-- Exercise description --
Return the entries exactly as they appear.

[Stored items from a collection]
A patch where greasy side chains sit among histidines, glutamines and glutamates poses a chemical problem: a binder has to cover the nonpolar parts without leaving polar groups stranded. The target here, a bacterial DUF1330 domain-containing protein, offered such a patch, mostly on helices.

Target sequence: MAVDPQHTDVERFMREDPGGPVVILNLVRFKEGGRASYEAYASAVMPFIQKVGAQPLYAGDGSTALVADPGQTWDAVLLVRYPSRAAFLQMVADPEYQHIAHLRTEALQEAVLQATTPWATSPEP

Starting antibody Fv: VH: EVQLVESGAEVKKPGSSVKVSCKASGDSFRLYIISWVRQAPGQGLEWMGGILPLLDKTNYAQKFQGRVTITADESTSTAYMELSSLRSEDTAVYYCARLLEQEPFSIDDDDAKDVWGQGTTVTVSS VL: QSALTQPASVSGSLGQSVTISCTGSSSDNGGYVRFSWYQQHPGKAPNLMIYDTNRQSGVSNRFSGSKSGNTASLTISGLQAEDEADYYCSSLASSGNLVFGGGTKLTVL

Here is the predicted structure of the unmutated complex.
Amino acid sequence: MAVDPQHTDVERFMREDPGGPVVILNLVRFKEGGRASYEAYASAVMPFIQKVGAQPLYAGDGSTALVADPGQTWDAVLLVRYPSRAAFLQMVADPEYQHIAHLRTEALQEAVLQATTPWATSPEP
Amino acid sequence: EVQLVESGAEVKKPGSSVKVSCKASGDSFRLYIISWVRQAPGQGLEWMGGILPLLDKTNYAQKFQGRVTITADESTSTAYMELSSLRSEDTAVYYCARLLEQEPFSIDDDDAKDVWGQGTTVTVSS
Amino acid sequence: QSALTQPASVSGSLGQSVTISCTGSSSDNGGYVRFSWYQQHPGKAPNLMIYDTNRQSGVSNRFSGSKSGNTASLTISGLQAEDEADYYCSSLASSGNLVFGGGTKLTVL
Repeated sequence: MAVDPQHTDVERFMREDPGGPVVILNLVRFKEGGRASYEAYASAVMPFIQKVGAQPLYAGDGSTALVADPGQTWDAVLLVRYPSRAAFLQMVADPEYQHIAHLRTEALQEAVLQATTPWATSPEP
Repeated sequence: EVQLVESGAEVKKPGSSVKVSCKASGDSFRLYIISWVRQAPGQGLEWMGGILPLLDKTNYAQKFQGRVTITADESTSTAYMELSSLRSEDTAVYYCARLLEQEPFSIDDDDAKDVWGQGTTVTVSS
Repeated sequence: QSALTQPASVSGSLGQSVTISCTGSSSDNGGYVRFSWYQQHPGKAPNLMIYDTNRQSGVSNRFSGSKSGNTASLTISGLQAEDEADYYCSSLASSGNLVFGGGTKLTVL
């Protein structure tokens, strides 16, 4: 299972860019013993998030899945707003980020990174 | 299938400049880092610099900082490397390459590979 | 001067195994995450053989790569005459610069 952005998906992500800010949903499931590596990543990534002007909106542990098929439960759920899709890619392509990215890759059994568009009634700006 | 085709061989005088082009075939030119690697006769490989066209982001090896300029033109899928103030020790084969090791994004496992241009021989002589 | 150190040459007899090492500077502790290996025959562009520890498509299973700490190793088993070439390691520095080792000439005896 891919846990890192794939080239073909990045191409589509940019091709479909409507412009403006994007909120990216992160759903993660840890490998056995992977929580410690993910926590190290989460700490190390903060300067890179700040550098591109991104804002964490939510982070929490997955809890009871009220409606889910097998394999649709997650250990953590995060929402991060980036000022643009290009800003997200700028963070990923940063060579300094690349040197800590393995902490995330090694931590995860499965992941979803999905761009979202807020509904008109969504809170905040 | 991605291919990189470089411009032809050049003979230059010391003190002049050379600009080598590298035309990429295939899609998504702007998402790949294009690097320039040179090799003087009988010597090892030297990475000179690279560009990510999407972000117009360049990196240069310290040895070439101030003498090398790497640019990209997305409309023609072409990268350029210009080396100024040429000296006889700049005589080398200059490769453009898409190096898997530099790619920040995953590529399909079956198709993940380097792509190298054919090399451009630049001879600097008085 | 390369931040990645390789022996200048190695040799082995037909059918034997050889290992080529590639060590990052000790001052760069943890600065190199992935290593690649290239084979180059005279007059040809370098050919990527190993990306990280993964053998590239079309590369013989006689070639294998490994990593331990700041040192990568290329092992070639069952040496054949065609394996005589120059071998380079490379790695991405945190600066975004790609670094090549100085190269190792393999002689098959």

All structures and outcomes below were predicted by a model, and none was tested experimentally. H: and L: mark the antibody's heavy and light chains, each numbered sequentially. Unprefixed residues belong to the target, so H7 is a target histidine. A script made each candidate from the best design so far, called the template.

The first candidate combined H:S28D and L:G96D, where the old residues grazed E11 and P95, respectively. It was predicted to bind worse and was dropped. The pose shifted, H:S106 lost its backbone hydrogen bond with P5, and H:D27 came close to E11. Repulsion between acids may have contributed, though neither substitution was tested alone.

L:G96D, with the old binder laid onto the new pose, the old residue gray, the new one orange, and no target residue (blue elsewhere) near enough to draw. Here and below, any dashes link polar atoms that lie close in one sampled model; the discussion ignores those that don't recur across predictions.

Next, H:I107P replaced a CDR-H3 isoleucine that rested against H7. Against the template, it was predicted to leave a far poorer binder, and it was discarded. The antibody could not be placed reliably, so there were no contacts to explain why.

-- Exercise solution --
A patch where greasy side chains sit among histidines, glutamines and glutamates poses a chemical problem: a binder has to cover the nonpolar parts without leaving polar groups stranded. The target here, a bacterial DUF1330 domain-containing protein, offered such a patch, mostly on helices.

Target sequence: MAVDPQHTDVERFMREDPGGPVVILNLVRFKEGGRASYEAYASAVMPFIQKVGAQPLYAGDGSTALVADPGQTWDAVLLVRYPSRAAFLQMVADPEYQHIAHLRTEALQEAVLQATTPWATSPEP

Starting antibody Fv: VH: EVQLVESGAEVKKPGSSVKVSCKASGDSFRLYIISWVRQAPGQGLEWMGGILPLLDKTNYAQKFQGRVTITADESTSTAYMELSSLRSEDTAVYYCARLLEQEPFSIDDDDAKDVWGQGTTVTVSS VL: QSALTQPASVSGSLGQSVTISCTGSSSDNGGYVRFSWYQQHPGKAPNLMIYDTNRQSGVSNRFSGSKSGNTASLTISGLQAEDEADYYCSSLASSGNLVFGGGTKLTVL

Here is the predicted structure of the unmutated complex.
Amino acid sequence: MAVDPQHTDVERFMREDPGGPVVILNLVRFKEGGRASYEAYASAVMPFIQKVGAQPLYAGDGSTALVADPGQTWDAVLLVRYPSRAAFLQMVADPEYQHIAHLRTEALQEAVLQATTPWATSPEP
Amino acid sequence: EVQLVESGAEVKKPGSSVKVSCKASGDSFRLYIISWVRQAPGQGLEWMGGILPLLDKTNYAQKFQGRVTITADESTSTAYMELSSLRSEDTAVYYCARLLEQEPFSIDDDDAKDVWGQGTTVTVSS
Amino acid sequence: QSALTQPASVSGSLGQSVTISCTGSSSDNGGYVRFSWYQQHPGKAPNLMIYDTNRQSGVSNRFSGSKSGNTASLTISGLQAEDEADYYCSSLASSGNLVFGGGTKLTVL
Repeated sequence: MAVDPQHTDVERFMREDPGGPVVILNLVRFKEGGRASYEAYASAVMPFIQKVGAQPLYAGDGSTALVADPGQTWDAVLLVRYPSRAAFLQMVADPEYQHIAHLRTEALQEAVLQATTPWATSPEP
Repeated sequence: EVQLVESGAEVKKPGSSVKVSCKASGDSFRLYIISWVRQAPGQGLEWMGGILPLLDKTNYAQKFQGRVTITADESTSTAYMELSSLRSEDTAVYYCARLLEQEPFSIDDDDAKDVWGQGTTVTVSS
Repeated sequence: QSALTQPASVSGSLGQSVTISCTGSSSDNGGYVRFSWYQQHPGKAPNLMIYDTNRQSGVSNRFSGSKSGNTASLTISGLQAEDEADYYCSSLASSGNLVFGGGTKLTVL
């Protein structure tokens, strides 16, 4: 299972860019013993998030899945707003980020990174 | 299938400049880092610099900082490397390459590979 | 001067195994995450053989790569005459610069 952005998906992500800010949903499931590596990543990534002007909106542990098929439960759920899709890619392509990215890759059994568009009634700006 | 085709061989005088082009075939030119690697006769490989066209982001090896300029033109899928103030020790084969090791994004496992241009021989002589 | 150190040459007899090492500077502790290996025959562009520890498509299973700490190793088993070439390691520095080792000439005896 891919846990890192794939080239073909990045191409589509940019091709479909409507412009403006994007909120990216992160759903993660840890490998056995992977929580410690993910926590190290989460700490190390903060300067890179700040550098591109991104804002964490939510982070929490997955809890009871009220409606889910097998394999649709997650250990953590995060929402991060980036000022643009290009800003997200700028963070990923940063060579300094690349040197800590393995902490995330090694931590995860499965992941979803999905761009979202807020509904008109969504809170905040 | 991605291919990189470089411009032809050049003979230059010391003190002049050379600009080598590298035309990429295939899609998504702007998402790949294009690097320039040179090799003087009988010597090892030297990475000179690279560009990510999407972000117009360049990196240069310290040895070439101030003498090398790497640019990209997305409309023609072409990268350029210009080396100024040429000296006889700049005589080398200059490769453009898409190096898997530099790619920040995953590529399909079956198709993940380097792509190298054919090399451009630049001879600097008085 | 390369931040990645390789022996200048190695040799082995037909059918034997050889290992080529590639060590990052000790001052760069943890600065190199992935290593690649290239084979180059005279007059040809370098050919990527190993990306990280993964053998590239079309590369013989006689070639294998490994990593331990700041040192990568290329092992070639069952040496054949065609394996005589120059071998380079490379790695991405945190600066975004790609670094090549100085190269190792393999002689098959």

All structures and outcomes below were predicted by a model, and none was tested experimentally. H: and L: mark the antibody's heavy and light chains, each numbered sequentially. Unprefixed residues belong to the target, so H7 is a target histidine. A script made each candidate from the best design so far, called the template.

The first candidate combined H:S28D and L:G96D, where the old residues grazed E11 and P95, respectively. It was predicted to bind worse and was dropped. The pose shifted, H:S106 lost its backbone hydrogen bond with P5, and H:D27 came close to E11. Repulsion between acids may have contributed, though neither substitution was tested alone.

L:G96D, with the old binder laid onto the new pose, the old residue gray, the new one orange, and no target residue (blue elsewhere) near enough to draw. Here and below, any dashes link polar atoms that lie close in one sampled model; the discussion ignores those that don't recur across predictions.

Next, H:I107P replaced a CDR-H3 isoleucine that rested against H7. Against the template, it was predicted to leave a far poorer binder, and it was discarded. The antibody could not be placed reliably, so there were no contacts to explain why.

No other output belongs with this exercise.